Records from a data collection
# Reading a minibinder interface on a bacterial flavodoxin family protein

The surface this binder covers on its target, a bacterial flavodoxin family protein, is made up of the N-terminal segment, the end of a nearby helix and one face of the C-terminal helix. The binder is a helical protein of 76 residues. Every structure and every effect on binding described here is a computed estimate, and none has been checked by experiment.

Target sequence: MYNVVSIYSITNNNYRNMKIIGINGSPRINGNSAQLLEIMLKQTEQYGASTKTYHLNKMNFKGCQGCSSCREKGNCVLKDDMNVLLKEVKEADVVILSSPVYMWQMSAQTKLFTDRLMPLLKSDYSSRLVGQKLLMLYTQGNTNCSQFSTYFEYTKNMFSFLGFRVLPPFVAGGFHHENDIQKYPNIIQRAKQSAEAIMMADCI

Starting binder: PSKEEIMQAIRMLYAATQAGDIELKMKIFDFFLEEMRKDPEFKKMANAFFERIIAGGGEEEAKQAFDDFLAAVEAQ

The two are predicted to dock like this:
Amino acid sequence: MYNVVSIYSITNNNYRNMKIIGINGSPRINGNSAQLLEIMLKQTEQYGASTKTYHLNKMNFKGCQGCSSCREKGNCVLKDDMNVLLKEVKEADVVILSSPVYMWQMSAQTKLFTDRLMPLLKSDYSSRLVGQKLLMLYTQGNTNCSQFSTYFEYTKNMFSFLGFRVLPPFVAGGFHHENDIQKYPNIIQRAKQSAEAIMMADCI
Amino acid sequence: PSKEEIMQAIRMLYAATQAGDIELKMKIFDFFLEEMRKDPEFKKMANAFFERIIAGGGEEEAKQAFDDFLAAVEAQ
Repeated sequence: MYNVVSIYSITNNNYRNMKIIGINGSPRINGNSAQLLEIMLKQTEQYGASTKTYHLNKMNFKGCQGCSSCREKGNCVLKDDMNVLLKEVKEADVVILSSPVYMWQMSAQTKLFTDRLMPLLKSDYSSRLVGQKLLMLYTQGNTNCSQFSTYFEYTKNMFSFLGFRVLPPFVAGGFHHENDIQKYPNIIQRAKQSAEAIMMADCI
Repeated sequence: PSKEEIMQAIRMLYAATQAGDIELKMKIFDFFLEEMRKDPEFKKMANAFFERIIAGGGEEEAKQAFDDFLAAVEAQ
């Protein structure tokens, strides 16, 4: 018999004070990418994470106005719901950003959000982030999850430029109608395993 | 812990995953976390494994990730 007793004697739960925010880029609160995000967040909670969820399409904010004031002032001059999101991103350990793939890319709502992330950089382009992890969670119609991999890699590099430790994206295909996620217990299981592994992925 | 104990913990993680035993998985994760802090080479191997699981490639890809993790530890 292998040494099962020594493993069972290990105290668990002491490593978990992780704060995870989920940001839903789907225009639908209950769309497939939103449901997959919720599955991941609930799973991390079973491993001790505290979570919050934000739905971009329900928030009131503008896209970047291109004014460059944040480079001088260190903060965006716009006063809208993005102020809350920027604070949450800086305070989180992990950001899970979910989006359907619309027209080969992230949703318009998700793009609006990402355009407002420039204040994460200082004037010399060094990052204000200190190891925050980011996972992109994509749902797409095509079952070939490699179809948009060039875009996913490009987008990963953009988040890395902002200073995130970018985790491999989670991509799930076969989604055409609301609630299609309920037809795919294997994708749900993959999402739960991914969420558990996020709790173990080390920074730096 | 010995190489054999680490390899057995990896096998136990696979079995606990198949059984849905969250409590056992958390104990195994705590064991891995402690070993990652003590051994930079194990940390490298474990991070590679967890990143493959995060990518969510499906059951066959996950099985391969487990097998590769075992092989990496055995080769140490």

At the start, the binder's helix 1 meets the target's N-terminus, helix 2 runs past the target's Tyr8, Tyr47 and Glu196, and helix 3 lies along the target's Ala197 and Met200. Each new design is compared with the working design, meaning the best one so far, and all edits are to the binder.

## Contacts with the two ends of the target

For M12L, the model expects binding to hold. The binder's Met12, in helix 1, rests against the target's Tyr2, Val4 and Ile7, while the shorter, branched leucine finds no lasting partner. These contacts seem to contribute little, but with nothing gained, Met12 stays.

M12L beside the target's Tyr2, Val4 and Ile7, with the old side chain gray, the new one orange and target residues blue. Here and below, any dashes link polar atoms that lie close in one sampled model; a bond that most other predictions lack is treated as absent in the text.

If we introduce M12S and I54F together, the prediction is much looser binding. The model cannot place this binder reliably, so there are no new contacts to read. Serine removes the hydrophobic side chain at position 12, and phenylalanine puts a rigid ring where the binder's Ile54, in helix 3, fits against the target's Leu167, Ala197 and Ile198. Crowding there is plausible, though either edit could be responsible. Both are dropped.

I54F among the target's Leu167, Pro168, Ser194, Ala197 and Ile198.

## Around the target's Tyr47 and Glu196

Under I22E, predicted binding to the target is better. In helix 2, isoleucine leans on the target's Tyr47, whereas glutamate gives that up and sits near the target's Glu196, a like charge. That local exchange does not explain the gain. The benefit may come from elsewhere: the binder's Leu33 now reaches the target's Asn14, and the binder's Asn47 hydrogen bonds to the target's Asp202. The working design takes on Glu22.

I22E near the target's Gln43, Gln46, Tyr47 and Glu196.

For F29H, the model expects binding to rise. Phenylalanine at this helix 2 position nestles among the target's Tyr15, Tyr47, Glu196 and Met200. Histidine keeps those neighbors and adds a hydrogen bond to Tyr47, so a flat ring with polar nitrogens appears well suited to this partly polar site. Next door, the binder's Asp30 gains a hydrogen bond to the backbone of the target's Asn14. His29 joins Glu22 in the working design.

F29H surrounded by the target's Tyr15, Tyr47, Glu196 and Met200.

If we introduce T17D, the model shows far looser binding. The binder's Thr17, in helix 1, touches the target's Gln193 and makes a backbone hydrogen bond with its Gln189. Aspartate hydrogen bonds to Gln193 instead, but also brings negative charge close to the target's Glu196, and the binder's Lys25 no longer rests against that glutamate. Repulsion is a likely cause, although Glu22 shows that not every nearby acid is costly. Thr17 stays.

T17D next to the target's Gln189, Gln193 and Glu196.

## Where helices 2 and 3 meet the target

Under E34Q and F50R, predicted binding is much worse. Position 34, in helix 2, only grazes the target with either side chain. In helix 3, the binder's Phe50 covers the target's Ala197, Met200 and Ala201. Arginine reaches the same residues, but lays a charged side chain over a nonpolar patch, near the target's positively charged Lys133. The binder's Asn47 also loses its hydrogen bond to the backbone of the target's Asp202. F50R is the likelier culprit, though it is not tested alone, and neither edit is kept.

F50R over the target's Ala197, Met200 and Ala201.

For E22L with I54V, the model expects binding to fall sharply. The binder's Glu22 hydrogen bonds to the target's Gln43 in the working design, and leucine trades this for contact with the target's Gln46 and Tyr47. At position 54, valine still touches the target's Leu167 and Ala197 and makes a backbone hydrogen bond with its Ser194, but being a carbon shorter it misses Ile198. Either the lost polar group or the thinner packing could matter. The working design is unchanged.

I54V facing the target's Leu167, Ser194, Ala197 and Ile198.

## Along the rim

## Prompt
After locating the line with "F50R over the", output that line and every later one exactly, through the end of the entries above.

## Task solution
F50R over the target's Ala197, Met200 and Ala201.

For E22L with I54V, the model expects binding to fall sharply. The binder's Glu22 hydrogen bonds to the target's Gln43 in the working design, and leucine trades this for contact with the target's Gln46 and Tyr47. At position 54, valine still touches the target's Leu167 and Ala197 and makes a backbone hydrogen bond with its Ser194, but being a carbon shorter it misses Ile198. Either the lost polar group or the thinner packing could matter. The working design is unchanged.

I54V facing the target's Leu167, Ser194, Ala197 and Ile198.

## Along the rim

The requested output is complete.